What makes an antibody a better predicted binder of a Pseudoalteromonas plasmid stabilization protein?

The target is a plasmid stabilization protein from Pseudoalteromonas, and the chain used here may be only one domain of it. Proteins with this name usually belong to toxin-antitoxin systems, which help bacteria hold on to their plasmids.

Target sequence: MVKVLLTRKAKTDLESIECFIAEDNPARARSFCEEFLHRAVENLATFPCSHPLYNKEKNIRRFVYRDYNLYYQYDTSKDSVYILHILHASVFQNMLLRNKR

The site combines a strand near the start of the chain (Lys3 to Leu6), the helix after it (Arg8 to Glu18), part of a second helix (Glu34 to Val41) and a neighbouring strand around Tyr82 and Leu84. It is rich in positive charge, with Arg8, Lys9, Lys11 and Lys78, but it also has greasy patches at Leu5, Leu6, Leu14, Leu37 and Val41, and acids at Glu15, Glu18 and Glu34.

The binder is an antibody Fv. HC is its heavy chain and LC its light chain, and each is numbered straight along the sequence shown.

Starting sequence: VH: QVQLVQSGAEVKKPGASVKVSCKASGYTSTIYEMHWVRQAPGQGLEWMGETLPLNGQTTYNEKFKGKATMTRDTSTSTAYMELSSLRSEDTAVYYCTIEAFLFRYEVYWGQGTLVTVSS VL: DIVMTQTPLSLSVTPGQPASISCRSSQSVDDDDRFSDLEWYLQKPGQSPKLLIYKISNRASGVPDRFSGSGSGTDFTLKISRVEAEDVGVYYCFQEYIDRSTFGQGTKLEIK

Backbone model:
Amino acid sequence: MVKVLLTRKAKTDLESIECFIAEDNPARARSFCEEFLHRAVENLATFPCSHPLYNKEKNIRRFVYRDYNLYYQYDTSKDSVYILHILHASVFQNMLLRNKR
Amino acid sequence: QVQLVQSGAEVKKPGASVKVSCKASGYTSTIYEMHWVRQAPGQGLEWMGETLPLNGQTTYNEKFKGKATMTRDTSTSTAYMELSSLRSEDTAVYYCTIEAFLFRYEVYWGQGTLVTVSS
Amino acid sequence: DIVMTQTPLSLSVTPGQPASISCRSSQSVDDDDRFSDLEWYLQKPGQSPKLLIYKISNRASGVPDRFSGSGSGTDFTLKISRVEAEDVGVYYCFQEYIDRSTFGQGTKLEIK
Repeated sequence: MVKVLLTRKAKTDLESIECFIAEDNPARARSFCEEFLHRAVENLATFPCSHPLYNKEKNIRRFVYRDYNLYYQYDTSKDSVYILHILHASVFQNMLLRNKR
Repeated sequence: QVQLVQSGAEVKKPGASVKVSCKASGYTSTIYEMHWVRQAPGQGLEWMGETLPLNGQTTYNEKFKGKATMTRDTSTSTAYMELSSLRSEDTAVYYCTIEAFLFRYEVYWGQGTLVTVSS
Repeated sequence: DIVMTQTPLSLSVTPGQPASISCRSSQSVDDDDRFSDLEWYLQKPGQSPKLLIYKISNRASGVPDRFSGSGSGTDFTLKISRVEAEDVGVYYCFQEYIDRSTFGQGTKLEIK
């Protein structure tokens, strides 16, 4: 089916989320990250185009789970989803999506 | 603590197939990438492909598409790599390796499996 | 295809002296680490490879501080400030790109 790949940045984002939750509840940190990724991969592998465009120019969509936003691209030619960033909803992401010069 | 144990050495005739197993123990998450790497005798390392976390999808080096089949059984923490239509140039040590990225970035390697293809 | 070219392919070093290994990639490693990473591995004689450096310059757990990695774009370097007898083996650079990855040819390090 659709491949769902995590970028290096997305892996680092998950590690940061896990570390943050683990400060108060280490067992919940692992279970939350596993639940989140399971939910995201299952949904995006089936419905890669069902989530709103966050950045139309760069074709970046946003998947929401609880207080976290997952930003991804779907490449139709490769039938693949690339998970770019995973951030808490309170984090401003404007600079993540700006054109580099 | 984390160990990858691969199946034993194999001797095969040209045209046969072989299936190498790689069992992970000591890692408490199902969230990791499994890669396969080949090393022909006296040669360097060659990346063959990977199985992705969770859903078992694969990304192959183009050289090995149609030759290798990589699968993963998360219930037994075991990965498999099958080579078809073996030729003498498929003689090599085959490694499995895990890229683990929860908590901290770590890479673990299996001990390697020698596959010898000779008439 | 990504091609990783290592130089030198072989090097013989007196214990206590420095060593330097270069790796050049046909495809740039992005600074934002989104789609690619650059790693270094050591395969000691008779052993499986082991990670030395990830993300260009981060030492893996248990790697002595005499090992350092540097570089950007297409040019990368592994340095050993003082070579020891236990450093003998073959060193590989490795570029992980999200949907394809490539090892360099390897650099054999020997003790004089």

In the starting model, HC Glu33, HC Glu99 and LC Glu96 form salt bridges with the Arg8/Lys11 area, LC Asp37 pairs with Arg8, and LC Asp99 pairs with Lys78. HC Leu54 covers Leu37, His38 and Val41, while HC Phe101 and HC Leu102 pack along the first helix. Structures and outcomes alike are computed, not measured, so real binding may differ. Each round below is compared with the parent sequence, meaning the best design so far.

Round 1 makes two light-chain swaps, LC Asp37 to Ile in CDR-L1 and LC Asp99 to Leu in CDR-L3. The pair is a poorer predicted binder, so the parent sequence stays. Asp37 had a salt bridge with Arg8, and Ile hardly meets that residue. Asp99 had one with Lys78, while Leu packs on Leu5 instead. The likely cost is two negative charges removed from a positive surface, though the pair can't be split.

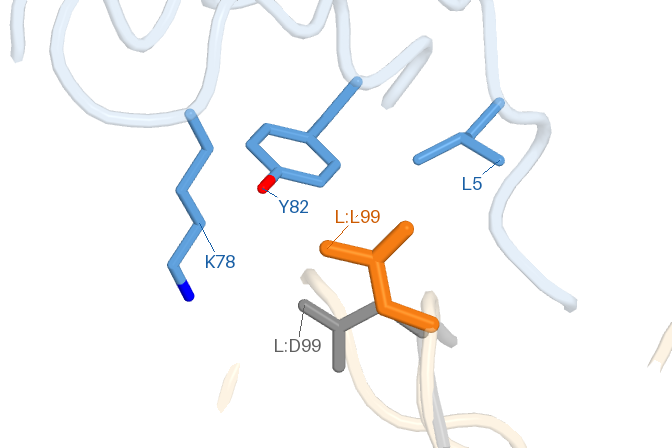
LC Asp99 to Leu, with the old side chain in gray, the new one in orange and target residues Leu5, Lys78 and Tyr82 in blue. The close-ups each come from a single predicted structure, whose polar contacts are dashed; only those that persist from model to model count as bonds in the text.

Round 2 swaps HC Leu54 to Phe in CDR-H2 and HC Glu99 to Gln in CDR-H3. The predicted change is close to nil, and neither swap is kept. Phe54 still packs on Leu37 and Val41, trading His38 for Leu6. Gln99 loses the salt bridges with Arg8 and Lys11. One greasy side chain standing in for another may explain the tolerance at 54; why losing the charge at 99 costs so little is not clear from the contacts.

◆ ◆ ◆

**YOUR ASSIGNMENT:** The result should be the full set of entries above, restated exactly and without images.

**SOLUTION TO THIS TASK:**
What makes an antibody a better predicted binder of a Pseudoalteromonas plasmid stabilization protein?

The target is a plasmid stabilization protein from Pseudoalteromonas, and the chain used here may be only one domain of it. Proteins with this name usually belong to toxin-antitoxin systems, which help bacteria hold on to their plasmids.

Target sequence: MVKVLLTRKAKTDLESIECFIAEDNPARARSFCEEFLHRAVENLATFPCSHPLYNKEKNIRRFVYRDYNLYYQYDTSKDSVYILHILHASVFQNMLLRNKR

The site combines a strand near the start of the chain (Lys3 to Leu6), the helix after it (Arg8 to Glu18), part of a second helix (Glu34 to Val41) and a neighbouring strand around Tyr82 and Leu84. It is rich in positive charge, with Arg8, Lys9, Lys11 and Lys78, but it also has greasy patches at Leu5, Leu6, Leu14, Leu37 and Val41, and acids at Glu15, Glu18 and Glu34.

The binder is an antibody Fv. HC is its heavy chain and LC its light chain, and each is numbered straight along the sequence shown.

Starting sequence: VH: QVQLVQSGAEVKKPGASVKVSCKASGYTSTIYEMHWVRQAPGQGLEWMGETLPLNGQTTYNEKFKGKATMTRDTSTSTAYMELSSLRSEDTAVYYCTIEAFLFRYEVYWGQGTLVTVSS VL: DIVMTQTPLSLSVTPGQPASISCRSSQSVDDDDRFSDLEWYLQKPGQSPKLLIYKISNRASGVPDRFSGSGSGTDFTLKISRVEAEDVGVYYCFQEYIDRSTFGQGTKLEIK

Backbone model:
Amino acid sequence: MVKVLLTRKAKTDLESIECFIAEDNPARARSFCEEFLHRAVENLATFPCSHPLYNKEKNIRRFVYRDYNLYYQYDTSKDSVYILHILHASVFQNMLLRNKR
Amino acid sequence: QVQLVQSGAEVKKPGASVKVSCKASGYTSTIYEMHWVRQAPGQGLEWMGETLPLNGQTTYNEKFKGKATMTRDTSTSTAYMELSSLRSEDTAVYYCTIEAFLFRYEVYWGQGTLVTVSS
Amino acid sequence: DIVMTQTPLSLSVTPGQPASISCRSSQSVDDDDRFSDLEWYLQKPGQSPKLLIYKISNRASGVPDRFSGSGSGTDFTLKISRVEAEDVGVYYCFQEYIDRSTFGQGTKLEIK
Repeated sequence: MVKVLLTRKAKTDLESIECFIAEDNPARARSFCEEFLHRAVENLATFPCSHPLYNKEKNIRRFVYRDYNLYYQYDTSKDSVYILHILHASVFQNMLLRNKR
Repeated sequence: QVQLVQSGAEVKKPGASVKVSCKASGYTSTIYEMHWVRQAPGQGLEWMGETLPLNGQTTYNEKFKGKATMTRDTSTSTAYMELSSLRSEDTAVYYCTIEAFLFRYEVYWGQGTLVTVSS
Repeated sequence: DIVMTQTPLSLSVTPGQPASISCRSSQSVDDDDRFSDLEWYLQKPGQSPKLLIYKISNRASGVPDRFSGSGSGTDFTLKISRVEAEDVGVYYCFQEYIDRSTFGQGTKLEIK
């Protein structure tokens, strides 16, 4: 089916989320990250185009789970989803999506 | 603590197939990438492909598409790599390796499996 | 295809002296680490490879501080400030790109 790949940045984002939750509840940190990724991969592998465009120019969509936003691209030619960033909803992401010069 | 144990050495005739197993123990998450790497005798390392976390999808080096089949059984923490239509140039040590990225970035390697293809 | 070219392919070093290994990639490693990473591995004689450096310059757990990695774009370097007898083996650079990855040819390090 659709491949769902995590970028290096997305892996680092998950590690940061896990570390943050683990400060108060280490067992919940692992279970939350596993639940989140399971939910995201299952949904995006089936419905890669069902989530709103966050950045139309760069074709970046946003998947929401609880207080976290997952930003991804779907490449139709490769039938693949690339998970770019995973951030808490309170984090401003404007600079993540700006054109580099 | 984390160990990858691969199946034993194999001797095969040209045209046969072989299936190498790689069992992970000591890692408490199902969230990791499994890669396969080949090393022909006296040669360097060659990346063959990977199985992705969770859903078992694969990304192959183009050289090995149609030759290798990589699968993963998360219930037994075991990965498999099958080579078809073996030729003498498929003689090599085959490694499995895990890229683990929860908590901290770590890479673990299996001990390697020698596959010898000779008439 | 990504091609990783290592130089030198072989090097013989007196214990206590420095060593330097270069790796050049046909495809740039992005600074934002989104789609690619650059790693270094050591395969000691008779052993499986082991990670030395990830993300260009981060030492893996248990790697002595005499090992350092540097570089950007297409040019990368592994340095050993003082070579020891236990450093003998073959060193590989490795570029992980999200949907394809490539090892360099390897650099054999020997003790004089």

In the starting model, HC Glu33, HC Glu99 and LC Glu96 form salt bridges with the Arg8/Lys11 area, LC Asp37 pairs with Arg8, and LC Asp99 pairs with Lys78. HC Leu54 covers Leu37, His38 and Val41, while HC Phe101 and HC Leu102 pack along the first helix. Structures and outcomes alike are computed, not measured, so real binding may differ. Each round below is compared with the parent sequence, meaning the best design so far.

Round 1 makes two light-chain swaps, LC Asp37 to Ile in CDR-L1 and LC Asp99 to Leu in CDR-L3. The pair is a poorer predicted binder, so the parent sequence stays. Asp37 had a salt bridge with Arg8, and Ile hardly meets that residue. Asp99 had one with Lys78, while Leu packs on Leu5 instead. The likely cost is two negative charges removed from a positive surface, though the pair can't be split.

LC Asp99 to Leu, with the old side chain in gray, the new one in orange and target residues Leu5, Lys78 and Tyr82 in blue. The close-ups each come from a single predicted structure, whose polar contacts are dashed; only those that persist from model to model count as bonds in the text.

Round 2 swaps HC Leu54 to Phe in CDR-H2 and HC Glu99 to Gln in CDR-H3. The predicted change is close to nil, and neither swap is kept. Phe54 still packs on Leu37 and Val41, trading His38 for Leu6. Gln99 loses the salt bridges with Arg8 and Lys11. One greasy side chain standing in for another may explain the tolerance at 54; why losing the charge at 99 costs so little is not clear from the contacts.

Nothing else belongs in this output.